一身黑衣的男人早已消失在夜色之中,對于頸間的傷口,月華清并不大在意。
他擡手接下自院内飄出的梨花花瓣,笑了笑,梨花嗎?這花的含義不好,也不适合她,她最适合的應是那傲寒盛開的韶韶紅梅。
魔宮,魔閣。
殿内燈火通明,身着暴露的妖娆舞姬扭動着蛇般的腰肢,千姿妩媚的望向高座上的妖孽男人。
一道紫色的靈光閃過,紫衣華袍的男人輕撚着手上的魔令,月後拍賣會的請帖,他随手将紫玉請帖扔到一旁,無趣。
魔烨卿凝眼看向殿内的舞姬,整日跳這些,看都看膩了,無趣。
一旁身着紅色薄紗的女子看着男人皺起的眉毛,上前揉了揉男人肩膀,媚眼如絲的道:“魔主,可是累了,妾身服侍您可好?”
在那嬌豔的紅唇落下之時,男人伸手捏住女人的臉,輕笑道:“紅姬,你可知你在做什麽?”話音方落,便拂開女人起身。
紅姬被推倒在地,望着眼前挺拔的男人,她有些委屈的道:“魔主,您讓紅姬陪在您身旁,難道不是喜歡紅姬。”
紫衣男人轉身笑着轉身,屈身将女子自地上扶起,凝着女人傾城的臉道:“長得不錯,确實有幾分像。”末了話鋒一轉,冷笑道:“給本尊倒個酒還算可以,若是再有其他不該有的想法……”
紅姬慌忙跪地,抖着身子道:“紅姬不敢,紅姬會老老實實倒酒,紅姬對魔主沒有任何非分之想。”

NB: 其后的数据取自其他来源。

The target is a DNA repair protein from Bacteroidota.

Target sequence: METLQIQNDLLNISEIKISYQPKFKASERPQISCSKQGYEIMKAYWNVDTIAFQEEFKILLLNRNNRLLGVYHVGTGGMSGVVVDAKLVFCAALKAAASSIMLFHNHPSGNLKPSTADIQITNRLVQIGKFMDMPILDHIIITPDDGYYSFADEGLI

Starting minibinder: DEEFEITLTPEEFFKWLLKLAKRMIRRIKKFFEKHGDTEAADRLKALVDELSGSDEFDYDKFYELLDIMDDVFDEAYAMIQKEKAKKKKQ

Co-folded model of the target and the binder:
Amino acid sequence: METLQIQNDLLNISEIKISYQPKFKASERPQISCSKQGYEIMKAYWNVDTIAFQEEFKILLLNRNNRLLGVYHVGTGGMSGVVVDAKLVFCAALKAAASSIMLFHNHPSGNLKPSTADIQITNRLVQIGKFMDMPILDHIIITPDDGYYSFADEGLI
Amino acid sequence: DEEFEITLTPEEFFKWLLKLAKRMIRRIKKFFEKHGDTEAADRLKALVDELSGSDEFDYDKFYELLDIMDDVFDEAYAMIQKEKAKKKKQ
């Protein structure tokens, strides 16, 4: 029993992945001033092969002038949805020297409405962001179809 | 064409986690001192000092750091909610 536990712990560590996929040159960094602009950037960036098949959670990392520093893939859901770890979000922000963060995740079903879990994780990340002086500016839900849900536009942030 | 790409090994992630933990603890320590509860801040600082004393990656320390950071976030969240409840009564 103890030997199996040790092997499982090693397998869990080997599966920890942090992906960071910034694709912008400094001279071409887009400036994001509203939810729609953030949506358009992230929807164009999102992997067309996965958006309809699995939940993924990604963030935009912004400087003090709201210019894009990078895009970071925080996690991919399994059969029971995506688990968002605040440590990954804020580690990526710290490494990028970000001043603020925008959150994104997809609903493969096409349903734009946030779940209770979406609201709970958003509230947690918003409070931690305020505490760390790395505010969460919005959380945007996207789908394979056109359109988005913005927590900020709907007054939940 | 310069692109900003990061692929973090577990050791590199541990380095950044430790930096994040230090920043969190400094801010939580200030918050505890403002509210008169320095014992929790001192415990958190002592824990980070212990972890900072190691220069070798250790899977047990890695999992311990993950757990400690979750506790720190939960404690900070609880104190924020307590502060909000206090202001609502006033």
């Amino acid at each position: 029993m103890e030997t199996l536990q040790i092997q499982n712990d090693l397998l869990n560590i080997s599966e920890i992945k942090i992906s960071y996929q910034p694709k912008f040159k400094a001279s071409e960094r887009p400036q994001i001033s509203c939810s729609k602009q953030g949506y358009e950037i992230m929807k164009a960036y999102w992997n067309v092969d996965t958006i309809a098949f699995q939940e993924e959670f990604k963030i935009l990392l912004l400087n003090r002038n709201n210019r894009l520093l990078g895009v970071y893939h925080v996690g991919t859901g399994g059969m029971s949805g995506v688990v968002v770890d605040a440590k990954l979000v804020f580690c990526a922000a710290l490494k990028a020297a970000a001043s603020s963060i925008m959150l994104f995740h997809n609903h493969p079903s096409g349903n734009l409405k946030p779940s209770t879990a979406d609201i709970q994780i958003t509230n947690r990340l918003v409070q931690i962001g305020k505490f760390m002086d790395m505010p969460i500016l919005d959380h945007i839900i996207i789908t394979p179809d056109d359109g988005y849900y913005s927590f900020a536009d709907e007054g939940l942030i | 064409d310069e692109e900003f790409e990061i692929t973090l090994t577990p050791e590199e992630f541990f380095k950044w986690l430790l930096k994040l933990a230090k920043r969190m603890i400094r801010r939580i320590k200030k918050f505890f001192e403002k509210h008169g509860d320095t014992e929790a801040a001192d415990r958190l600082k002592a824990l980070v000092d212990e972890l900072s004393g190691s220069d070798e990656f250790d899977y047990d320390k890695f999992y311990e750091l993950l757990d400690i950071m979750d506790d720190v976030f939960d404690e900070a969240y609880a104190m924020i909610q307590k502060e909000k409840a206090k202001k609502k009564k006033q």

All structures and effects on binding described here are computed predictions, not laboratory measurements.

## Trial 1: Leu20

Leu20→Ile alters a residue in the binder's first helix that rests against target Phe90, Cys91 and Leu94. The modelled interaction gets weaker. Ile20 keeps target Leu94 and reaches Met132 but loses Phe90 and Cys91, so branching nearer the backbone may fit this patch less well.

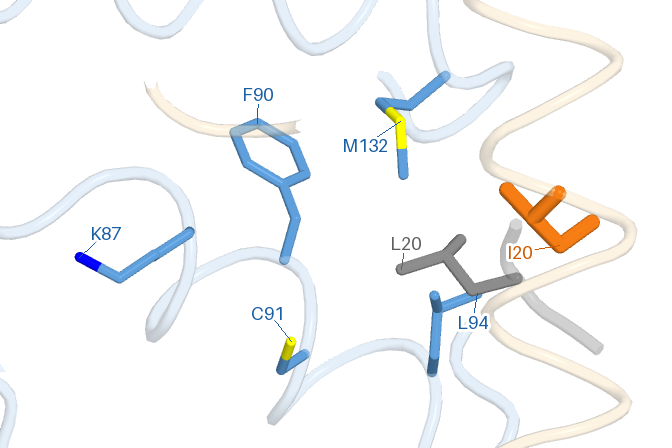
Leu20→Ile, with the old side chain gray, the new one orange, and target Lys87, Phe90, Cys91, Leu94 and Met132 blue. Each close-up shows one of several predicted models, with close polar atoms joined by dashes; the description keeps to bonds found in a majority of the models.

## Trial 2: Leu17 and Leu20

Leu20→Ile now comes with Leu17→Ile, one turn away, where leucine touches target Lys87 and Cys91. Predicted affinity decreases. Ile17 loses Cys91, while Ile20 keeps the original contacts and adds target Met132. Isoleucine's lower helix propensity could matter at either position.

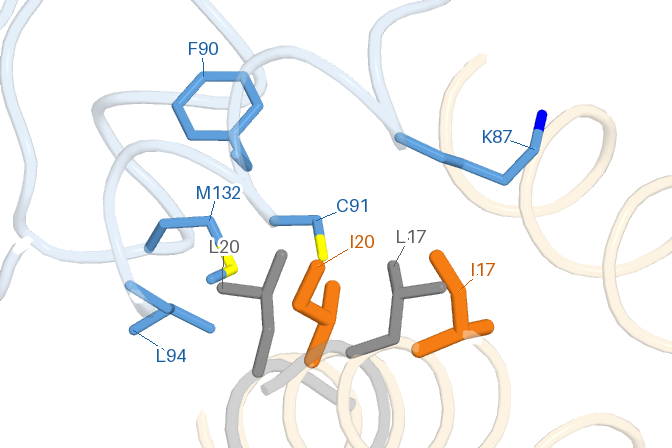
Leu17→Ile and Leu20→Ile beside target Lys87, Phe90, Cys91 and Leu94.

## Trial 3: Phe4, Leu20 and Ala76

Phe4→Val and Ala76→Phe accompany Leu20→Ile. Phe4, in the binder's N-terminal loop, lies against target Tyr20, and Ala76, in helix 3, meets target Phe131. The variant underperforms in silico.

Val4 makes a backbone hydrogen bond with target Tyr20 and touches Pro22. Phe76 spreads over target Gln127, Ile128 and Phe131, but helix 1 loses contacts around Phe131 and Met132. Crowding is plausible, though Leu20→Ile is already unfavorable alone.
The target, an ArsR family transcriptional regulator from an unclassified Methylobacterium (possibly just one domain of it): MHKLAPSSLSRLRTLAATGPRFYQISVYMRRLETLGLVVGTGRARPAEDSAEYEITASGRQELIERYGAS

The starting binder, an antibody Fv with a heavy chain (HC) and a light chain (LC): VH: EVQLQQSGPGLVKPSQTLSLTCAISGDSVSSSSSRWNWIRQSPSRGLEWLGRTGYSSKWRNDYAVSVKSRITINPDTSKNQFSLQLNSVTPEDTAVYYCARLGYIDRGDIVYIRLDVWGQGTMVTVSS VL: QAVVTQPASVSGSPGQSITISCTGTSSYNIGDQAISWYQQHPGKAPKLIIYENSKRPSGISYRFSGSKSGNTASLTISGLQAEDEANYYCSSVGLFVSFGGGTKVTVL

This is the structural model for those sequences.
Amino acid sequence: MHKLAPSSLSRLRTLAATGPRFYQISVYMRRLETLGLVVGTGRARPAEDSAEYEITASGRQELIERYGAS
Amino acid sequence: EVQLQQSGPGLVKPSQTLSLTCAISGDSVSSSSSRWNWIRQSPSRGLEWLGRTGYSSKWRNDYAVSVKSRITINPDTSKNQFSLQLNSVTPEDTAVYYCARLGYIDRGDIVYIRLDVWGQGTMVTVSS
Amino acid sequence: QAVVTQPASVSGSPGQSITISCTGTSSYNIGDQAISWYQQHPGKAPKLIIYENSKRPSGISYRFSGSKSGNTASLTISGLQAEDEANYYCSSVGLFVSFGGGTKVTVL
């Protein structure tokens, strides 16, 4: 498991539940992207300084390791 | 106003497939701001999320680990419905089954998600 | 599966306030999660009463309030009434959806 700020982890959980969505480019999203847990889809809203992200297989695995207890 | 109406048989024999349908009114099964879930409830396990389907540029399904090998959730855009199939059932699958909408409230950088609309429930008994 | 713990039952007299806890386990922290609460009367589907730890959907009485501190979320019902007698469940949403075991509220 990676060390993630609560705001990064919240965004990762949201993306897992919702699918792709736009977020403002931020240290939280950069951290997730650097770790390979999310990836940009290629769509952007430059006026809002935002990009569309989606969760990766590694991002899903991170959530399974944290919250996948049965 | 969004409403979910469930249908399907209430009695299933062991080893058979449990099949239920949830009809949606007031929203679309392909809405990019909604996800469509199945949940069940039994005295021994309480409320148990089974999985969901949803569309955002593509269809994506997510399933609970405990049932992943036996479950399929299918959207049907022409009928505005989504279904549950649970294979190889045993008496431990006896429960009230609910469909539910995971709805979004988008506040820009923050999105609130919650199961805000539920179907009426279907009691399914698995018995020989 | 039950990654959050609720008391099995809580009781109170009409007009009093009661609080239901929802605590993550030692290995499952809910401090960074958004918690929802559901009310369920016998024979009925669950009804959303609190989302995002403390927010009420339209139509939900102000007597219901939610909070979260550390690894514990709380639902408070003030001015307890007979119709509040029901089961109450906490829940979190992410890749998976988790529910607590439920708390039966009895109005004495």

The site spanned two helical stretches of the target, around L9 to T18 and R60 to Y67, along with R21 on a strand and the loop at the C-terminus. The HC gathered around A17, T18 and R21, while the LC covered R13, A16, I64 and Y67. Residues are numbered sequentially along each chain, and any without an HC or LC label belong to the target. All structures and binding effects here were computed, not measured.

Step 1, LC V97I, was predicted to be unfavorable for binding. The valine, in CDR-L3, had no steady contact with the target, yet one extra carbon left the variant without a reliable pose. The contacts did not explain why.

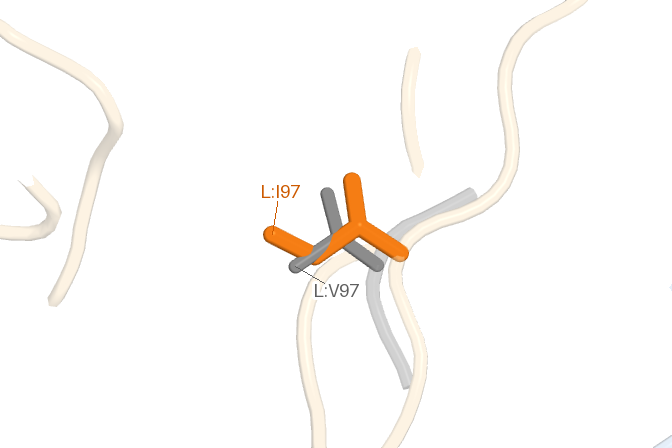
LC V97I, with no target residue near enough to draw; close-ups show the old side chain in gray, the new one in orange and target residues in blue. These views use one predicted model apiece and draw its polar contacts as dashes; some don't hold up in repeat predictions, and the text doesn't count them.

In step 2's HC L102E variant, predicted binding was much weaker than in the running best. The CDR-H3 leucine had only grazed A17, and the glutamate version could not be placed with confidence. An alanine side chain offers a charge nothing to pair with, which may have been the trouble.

“本尊身邊隻有明白人,因爲不明白的都死了。”魔烨卿拂了拂衣袖,方要抽身離去。
紅姬跪在地上,望着眼前紫色鑲銀邊的袍角,捏着帕子的手,緊了緊,小心的道:“魔主,月家發的紫玉請帖……”
“本尊沒興趣……”話音方落,紫色的袍角自眼前一晃便已消失不見。
修仙之人,閉關幾百年都是有的,三年不過是過眼雲煙。
梨苑,梨花飄搖,微風習習。
一身黑衣的男人,輕手輕腳的将手裏的油紙包放在一旁,這才小心翼翼的将軟榻上已經睡着的女子攔腰抱起。
許是動作有些大,女子皺了皺眉,但卻沒醒,嘟嘟囔囔的道:“後……卿,你這混蛋,睡覺的時候離我遠些……”
卿?是誰?公主認識的人當中,誰的名字裏有卿,不知爲何,莫離心下有些不舒服。
女子嘟囔完,蹭了蹭他的胸口,便就老實的不在動了。
莫離坐在床邊盯着床上的女子看了許久,想起今夜月華清所說的話,他想了想,公主早晚會成親,在他成爲公主的影衛開始他就明白,是的,公主終究會嫁人,但那人絕不會是他。
滄瀾皇室影衛守則第一條,便是固守己心,忠心護主。
滄瀾皇室影衛守則第二條,主仆有别,主爲主,仆爲仆。
固守己心,忠心護主,主爲主,仆爲仆,一向恪守影衛營營規的他,首次對影衛守則自心底産生了一種抗拒。